The Last Time I Saw Richard - Chapter 3.

Previously.

I laughed long, and I laughed hard. Roswell’s? This was just too much. Forget Kerouac, we had officially entered Timothy Leary territory.

“Richard, man? Seriously. You know I love you like a fucking brother and that I am always up for your crazy adventures, but you’re freaking me out here. Dragging my ass all over Manhattan on some wild goose chase? Chain-smoking like a motherfucker when in all the years I’ve known you you’ve always hated cigarettes and anyone who smokes them? And now. Now what? We’re standing here in front of this X-Filesy reject of a bar, and fuck me if I’m going to follow you down the rabbit hole, man.”

Richard’s face went slack and pale. His eyes went hollow, as if he’d just witnessed something unspeakably terrible. His gaze was fixed on a point directly over my shoulder. I turned around to see what had caught his attention, but at that moment he spun on his heel, threw open the heavy door and took several steps into the gloom of the bar.

His back to me, he shouted, “Red herring bullshit motherfuckers. Gullible cocksucking dipshits. They think I’m stupid, but I’m not stupid. My eyes are wide open and if you listen to me, if you listen and believe, yours will be too. I need your help, yeah, but I also want to save you, man.”

Not for the first time that evening I was ready to bail.

But the look in his eyes – simultaneously unfocused and frantic – forced me to reconsider. His hands quaked whenever he lifted one of those foul cigarettes to his lips, and the little muscle at the hinge of his jaw bulged in and out, in and out. He was a total fucking wreck, but he was also my friend, and leaving now would be like turning my back on a drowning man.

And then a long-buried memory floated lazily to the surface of my mind. Of a time when I had been the one in trouble, and Richard, the inimitable Richard, had been my savior. It was years and years ago, ancient history, and not a story I ever tell. I think of it so infrequently, in fact, that even I do not recall all the details. I was very young, and had dived headfirst into a beautiful woman who ostensibly loved me back for a while, but then tired of me, I guess. She never said. For longer than I’d care to admit, I got drunk and stayed that way. Jack Daniel’s was my poison of choice, and… Well. You get the picture. Then late one afternoon, after a particularly ugly bout of binge, I came to in the back of Richard’s car. My mouth was dry and my eyes were burning and not even Phineas Gage would have traded heads with me at that moment. Richard had driven my sorry ass hundreds of miles North of the city, and parked right next to a waterfall. Without a word, he dragged me under the cascade, where we sat with the water pounding down in front of our heads for a very long time. I may or may not have bawled like a baby. The water roared with such force I could not hear myself scream. And when I was done, the two of us – waterlogged jeans and all – got back in his car and drove back to New York. We never spoke of the incident.

I owed him.

I followed him into the dingy bar. His reek was, I swear, nearly visible. His body odor had been tamed by the shower, but it had been replaced with the stench of his infernal cigarettes.

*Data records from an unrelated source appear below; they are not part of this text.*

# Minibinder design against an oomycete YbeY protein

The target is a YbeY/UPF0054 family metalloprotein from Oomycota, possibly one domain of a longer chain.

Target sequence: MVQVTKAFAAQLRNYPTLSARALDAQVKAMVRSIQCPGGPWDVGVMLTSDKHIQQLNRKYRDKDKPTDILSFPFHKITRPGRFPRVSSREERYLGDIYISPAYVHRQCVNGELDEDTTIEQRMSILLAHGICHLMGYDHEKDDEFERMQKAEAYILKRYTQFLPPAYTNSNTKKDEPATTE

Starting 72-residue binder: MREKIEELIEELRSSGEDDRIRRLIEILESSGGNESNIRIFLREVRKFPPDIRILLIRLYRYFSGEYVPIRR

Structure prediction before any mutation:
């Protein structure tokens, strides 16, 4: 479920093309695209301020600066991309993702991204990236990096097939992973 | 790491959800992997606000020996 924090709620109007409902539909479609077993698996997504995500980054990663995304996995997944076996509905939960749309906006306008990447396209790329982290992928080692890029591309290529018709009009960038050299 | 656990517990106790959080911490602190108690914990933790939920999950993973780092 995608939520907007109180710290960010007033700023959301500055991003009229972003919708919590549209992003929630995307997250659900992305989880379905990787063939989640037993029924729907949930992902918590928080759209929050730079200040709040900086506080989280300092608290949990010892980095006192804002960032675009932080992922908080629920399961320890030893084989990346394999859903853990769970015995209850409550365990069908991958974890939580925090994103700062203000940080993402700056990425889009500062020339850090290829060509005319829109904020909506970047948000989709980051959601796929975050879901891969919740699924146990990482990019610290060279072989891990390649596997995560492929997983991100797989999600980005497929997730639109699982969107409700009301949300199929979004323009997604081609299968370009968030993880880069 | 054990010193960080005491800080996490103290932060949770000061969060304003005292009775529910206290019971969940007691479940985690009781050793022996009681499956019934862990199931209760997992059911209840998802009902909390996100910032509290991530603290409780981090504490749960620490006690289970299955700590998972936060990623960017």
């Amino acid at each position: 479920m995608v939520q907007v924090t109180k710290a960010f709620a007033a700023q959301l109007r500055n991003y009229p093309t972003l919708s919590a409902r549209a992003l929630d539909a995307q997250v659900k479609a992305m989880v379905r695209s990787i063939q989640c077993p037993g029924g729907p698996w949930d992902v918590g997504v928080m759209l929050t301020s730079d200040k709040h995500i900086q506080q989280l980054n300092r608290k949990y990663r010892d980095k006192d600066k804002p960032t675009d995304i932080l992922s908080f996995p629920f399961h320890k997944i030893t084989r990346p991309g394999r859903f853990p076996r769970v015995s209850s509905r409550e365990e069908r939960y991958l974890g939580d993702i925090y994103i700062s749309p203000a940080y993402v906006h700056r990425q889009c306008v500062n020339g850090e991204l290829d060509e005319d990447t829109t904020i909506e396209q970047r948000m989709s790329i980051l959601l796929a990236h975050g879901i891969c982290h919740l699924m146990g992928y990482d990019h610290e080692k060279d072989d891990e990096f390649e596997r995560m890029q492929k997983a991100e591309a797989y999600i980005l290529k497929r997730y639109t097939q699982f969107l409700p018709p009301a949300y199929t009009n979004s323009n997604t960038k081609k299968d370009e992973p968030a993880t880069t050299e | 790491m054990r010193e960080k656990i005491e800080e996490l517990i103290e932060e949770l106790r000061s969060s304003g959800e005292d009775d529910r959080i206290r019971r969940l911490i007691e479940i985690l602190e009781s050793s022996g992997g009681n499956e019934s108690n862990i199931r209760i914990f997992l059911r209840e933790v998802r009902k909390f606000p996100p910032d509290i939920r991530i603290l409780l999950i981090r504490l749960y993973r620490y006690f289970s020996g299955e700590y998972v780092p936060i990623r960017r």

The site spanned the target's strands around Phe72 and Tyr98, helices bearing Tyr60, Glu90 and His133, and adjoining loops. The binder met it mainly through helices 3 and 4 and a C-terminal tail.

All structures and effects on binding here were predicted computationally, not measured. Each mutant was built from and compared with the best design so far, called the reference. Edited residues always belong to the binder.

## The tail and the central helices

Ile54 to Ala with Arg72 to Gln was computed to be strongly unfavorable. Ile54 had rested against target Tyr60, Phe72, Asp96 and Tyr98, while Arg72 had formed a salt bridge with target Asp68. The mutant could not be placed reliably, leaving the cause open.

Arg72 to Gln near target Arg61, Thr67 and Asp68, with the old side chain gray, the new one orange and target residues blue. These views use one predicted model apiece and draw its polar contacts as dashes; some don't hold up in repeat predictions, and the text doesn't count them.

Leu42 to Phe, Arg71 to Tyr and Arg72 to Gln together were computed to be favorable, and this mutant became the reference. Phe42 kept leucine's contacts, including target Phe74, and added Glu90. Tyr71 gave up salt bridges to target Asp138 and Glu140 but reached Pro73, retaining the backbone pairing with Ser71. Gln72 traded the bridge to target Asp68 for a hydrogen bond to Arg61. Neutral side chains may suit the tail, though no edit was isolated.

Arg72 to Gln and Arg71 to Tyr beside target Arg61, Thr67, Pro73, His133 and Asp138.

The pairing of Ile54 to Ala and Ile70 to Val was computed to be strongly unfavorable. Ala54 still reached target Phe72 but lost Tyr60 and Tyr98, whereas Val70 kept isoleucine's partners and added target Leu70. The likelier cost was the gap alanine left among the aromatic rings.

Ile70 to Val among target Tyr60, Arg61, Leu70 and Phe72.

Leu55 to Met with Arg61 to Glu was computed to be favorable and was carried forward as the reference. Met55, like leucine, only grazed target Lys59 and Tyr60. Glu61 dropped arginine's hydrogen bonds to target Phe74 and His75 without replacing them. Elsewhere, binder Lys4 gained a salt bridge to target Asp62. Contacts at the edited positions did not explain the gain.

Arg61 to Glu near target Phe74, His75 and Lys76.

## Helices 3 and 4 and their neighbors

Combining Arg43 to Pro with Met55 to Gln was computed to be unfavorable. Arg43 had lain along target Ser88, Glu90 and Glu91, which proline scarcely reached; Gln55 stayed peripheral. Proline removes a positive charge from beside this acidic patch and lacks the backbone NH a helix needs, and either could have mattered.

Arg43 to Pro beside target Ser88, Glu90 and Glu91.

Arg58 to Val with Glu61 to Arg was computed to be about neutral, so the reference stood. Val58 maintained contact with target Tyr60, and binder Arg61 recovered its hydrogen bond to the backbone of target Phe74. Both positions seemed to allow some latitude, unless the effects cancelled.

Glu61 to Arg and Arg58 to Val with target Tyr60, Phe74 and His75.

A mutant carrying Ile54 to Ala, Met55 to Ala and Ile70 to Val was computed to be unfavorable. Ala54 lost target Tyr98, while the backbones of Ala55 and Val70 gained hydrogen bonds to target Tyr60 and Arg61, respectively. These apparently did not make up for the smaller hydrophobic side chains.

At first glance, Roswell’s was not unlike every single other dive bar in New York City. Long and narrow, dimly lit, sawdust on the floor, the unmistakable reek of stale, spilled beer. As my eyes adjusted to the gloom, sure enough, I could make out a pool table at the back. There were a handful of customers, a bartender and one waitress, a sleepy-faced blonde whose glory years, no doubt, had coincided with those of Stevie Nicks.

Richard slid into the booth furthest from the door. The waitress materialized and – unasked – set a bottle in front of each of us. She smiled brightly at Richard; he merely nodded. She left.

Richard raised his bottle to his lips and swallowed deeply. I watched his Adam’s apple move up and down, up and down. His silence began to unnerve me, and tucked away in our corner, the only sight I had for distraction was a framed photo of Elvis, his arm casually thrown around the shoulders of a man I did not recognize. The King’s brilliant grin, rosy cheeks and not-yet-porkified physique signaled Blue Hawaii-era, give or take a few years. Just as I was realizing that the photo was not only candid but signed, Richard cleared his throat and began to speak.